■ Task to complete
Begin at the line below that contains "Client: How about" and write out every line from there to the end of the entries, exactly.

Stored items
───
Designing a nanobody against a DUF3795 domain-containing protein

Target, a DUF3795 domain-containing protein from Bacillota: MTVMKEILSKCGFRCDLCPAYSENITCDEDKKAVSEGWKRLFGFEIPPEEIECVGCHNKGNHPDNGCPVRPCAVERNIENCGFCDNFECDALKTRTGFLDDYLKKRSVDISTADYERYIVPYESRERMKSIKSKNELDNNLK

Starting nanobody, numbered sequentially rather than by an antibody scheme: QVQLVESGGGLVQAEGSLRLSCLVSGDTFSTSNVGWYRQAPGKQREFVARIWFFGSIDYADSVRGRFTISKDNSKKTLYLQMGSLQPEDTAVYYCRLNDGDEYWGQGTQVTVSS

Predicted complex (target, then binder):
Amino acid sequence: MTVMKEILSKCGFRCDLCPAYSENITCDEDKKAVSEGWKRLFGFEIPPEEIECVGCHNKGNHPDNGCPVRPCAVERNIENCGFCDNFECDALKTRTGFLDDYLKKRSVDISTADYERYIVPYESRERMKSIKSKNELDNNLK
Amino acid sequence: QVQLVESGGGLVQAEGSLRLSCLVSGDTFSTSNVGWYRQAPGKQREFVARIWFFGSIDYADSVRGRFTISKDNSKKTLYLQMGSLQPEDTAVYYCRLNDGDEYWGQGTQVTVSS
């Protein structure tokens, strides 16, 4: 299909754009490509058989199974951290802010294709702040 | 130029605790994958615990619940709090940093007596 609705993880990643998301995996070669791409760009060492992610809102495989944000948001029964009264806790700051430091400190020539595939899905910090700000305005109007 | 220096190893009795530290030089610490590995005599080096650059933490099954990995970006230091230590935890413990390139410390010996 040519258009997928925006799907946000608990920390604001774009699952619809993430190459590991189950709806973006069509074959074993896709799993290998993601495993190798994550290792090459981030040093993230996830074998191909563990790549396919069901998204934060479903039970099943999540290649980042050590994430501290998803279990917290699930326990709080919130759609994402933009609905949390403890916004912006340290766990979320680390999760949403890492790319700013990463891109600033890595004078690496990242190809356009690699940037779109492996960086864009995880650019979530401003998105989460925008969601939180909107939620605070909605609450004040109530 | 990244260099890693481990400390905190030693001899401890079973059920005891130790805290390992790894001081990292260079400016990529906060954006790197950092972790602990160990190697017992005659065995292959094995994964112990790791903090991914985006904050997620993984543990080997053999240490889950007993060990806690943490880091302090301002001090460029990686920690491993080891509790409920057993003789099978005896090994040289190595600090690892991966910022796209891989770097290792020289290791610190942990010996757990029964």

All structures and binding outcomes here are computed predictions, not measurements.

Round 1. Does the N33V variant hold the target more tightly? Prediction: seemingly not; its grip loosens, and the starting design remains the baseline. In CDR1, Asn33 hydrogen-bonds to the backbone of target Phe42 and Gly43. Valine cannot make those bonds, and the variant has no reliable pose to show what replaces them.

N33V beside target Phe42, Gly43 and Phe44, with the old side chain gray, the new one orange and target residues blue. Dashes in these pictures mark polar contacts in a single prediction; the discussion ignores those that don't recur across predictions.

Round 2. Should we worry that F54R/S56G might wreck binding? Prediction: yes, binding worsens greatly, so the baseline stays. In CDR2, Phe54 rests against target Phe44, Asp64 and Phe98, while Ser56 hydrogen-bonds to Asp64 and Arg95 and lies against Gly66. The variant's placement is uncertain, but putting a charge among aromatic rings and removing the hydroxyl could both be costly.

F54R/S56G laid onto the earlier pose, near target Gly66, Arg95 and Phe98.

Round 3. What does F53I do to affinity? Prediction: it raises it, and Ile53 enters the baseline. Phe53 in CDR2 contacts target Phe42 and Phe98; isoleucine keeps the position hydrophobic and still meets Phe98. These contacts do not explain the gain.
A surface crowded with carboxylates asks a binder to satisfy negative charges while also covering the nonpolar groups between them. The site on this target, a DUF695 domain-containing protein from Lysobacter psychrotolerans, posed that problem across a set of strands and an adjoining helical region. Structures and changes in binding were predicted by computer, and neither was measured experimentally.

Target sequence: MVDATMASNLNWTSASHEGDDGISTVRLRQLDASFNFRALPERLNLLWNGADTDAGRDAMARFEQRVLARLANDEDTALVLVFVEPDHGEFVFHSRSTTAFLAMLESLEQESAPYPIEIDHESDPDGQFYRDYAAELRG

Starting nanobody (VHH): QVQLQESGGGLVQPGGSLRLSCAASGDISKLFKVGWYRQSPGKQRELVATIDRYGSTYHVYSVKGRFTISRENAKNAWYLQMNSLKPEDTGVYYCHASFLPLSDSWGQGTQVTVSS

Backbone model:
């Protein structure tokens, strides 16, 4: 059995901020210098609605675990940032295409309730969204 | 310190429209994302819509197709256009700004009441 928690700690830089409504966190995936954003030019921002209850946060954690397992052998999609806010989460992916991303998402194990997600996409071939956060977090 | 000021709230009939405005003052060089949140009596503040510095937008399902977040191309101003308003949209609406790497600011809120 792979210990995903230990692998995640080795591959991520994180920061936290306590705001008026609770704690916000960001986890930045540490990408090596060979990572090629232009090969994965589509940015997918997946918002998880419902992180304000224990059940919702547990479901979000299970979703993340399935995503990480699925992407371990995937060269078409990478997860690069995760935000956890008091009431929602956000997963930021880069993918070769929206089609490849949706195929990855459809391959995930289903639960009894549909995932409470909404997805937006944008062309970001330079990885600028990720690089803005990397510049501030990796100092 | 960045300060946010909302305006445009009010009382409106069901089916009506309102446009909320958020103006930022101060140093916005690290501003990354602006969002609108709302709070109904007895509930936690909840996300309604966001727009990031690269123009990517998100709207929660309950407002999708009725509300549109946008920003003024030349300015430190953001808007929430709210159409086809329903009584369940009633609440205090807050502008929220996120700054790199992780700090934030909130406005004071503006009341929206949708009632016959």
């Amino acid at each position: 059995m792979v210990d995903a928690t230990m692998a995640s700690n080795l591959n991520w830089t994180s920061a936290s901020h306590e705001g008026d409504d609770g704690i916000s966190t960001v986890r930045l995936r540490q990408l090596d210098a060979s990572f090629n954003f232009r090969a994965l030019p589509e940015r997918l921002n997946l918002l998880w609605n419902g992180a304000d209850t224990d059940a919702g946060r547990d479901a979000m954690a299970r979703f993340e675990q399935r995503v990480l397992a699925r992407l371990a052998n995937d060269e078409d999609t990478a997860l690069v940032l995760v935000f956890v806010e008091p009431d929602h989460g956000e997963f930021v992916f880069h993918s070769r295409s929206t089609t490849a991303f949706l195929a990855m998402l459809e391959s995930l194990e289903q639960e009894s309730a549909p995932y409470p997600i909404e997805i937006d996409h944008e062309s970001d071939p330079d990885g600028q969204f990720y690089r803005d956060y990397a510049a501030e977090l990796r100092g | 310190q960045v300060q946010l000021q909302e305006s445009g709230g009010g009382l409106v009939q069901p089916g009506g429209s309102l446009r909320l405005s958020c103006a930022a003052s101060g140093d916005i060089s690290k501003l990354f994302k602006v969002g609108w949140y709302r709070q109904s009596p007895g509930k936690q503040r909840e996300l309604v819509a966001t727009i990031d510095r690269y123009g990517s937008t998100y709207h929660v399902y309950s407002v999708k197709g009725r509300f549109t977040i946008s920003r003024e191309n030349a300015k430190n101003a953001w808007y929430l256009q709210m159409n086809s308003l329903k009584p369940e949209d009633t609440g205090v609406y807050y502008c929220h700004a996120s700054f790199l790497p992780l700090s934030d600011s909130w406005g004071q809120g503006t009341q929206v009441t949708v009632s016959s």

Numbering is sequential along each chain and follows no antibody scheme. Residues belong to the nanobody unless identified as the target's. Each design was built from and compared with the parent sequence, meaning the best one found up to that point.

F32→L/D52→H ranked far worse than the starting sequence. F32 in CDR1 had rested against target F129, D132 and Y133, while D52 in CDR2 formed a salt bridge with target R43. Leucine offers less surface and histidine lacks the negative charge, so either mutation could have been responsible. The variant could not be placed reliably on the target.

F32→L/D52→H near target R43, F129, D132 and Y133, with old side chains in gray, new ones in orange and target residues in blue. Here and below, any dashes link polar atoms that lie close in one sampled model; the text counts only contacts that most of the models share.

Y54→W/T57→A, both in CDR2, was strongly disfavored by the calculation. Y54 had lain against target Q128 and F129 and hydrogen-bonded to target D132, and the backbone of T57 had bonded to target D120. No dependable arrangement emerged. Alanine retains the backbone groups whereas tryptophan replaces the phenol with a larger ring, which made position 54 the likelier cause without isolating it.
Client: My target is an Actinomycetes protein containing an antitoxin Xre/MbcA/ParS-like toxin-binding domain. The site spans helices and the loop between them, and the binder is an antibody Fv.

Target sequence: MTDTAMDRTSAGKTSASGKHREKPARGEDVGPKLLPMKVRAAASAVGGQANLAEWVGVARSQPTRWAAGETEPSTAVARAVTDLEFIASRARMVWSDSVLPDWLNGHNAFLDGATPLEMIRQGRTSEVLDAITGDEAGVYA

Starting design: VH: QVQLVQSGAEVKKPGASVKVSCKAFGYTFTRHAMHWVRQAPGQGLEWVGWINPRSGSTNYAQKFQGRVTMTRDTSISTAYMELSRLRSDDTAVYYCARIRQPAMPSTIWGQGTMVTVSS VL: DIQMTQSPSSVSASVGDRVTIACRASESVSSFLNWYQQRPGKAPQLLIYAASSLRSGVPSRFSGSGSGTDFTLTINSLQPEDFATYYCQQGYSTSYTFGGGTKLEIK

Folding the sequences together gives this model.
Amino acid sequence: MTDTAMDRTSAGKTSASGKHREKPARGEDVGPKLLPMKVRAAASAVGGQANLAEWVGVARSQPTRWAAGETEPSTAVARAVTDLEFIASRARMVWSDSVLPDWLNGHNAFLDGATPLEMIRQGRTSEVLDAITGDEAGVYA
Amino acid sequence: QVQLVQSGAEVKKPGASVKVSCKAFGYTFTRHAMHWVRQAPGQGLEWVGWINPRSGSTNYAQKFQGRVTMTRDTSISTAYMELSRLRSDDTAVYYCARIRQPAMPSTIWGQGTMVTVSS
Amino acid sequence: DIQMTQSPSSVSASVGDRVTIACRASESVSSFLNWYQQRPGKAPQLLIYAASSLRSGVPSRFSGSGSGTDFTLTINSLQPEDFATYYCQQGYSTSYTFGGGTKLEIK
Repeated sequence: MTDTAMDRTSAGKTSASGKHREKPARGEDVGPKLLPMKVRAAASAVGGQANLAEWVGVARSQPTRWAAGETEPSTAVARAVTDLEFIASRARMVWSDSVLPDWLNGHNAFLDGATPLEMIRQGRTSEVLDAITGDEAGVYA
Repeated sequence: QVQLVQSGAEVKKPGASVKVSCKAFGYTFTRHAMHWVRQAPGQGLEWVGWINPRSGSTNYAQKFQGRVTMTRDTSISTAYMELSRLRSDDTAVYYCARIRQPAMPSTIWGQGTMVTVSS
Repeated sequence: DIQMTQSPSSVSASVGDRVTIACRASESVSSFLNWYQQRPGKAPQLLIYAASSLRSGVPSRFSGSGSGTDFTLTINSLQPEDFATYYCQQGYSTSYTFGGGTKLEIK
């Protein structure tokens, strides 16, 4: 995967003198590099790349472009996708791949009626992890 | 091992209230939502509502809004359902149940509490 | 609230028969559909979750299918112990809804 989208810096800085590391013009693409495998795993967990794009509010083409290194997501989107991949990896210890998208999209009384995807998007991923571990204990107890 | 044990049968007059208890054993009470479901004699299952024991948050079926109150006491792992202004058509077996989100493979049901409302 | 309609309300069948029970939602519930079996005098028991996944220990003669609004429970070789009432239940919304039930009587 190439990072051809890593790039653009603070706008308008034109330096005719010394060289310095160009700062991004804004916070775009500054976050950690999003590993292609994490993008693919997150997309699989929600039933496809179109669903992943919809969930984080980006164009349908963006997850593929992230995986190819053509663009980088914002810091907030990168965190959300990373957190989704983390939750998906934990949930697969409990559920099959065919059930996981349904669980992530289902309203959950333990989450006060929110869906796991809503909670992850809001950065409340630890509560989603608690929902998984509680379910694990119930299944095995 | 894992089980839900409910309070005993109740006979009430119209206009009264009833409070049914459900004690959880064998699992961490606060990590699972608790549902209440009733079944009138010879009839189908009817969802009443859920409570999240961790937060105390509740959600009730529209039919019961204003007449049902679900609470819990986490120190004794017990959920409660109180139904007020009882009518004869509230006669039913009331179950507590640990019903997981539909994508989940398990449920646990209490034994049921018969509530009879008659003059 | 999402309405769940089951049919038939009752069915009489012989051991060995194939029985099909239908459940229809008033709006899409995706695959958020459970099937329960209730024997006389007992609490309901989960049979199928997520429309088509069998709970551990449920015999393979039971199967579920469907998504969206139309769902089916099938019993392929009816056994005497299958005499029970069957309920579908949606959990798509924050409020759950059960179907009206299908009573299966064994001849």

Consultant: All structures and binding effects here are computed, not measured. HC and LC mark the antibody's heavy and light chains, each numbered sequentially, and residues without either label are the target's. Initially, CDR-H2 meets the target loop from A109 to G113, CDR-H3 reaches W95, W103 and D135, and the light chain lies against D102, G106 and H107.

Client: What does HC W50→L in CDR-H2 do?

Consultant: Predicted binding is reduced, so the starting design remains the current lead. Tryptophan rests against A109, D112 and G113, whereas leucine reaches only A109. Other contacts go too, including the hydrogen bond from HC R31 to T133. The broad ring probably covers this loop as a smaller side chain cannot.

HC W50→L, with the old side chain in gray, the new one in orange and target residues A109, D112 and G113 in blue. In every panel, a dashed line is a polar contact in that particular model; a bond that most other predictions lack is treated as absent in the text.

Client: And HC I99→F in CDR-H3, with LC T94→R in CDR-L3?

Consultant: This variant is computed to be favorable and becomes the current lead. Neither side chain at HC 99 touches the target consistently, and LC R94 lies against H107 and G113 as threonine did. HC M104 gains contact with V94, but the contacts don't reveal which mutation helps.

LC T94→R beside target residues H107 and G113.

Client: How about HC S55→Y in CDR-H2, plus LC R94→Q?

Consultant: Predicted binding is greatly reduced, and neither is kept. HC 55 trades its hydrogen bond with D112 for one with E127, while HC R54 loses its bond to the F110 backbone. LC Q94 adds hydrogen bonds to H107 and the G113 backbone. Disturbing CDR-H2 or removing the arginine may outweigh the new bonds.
───
■ Output
Client: How about HC S55→Y in CDR-H2, plus LC R94→Q?

Consultant: Predicted binding is greatly reduced, and neither is kept. HC 55 trades its hydrogen bond with D112 for one with E127, while HC R54 loses its bond to the F110 backbone. LC Q94 adds hydrogen bonds to H107 and the G113 backbone. Disturbing CDR-H2 or removing the arginine may outweigh the new bonds.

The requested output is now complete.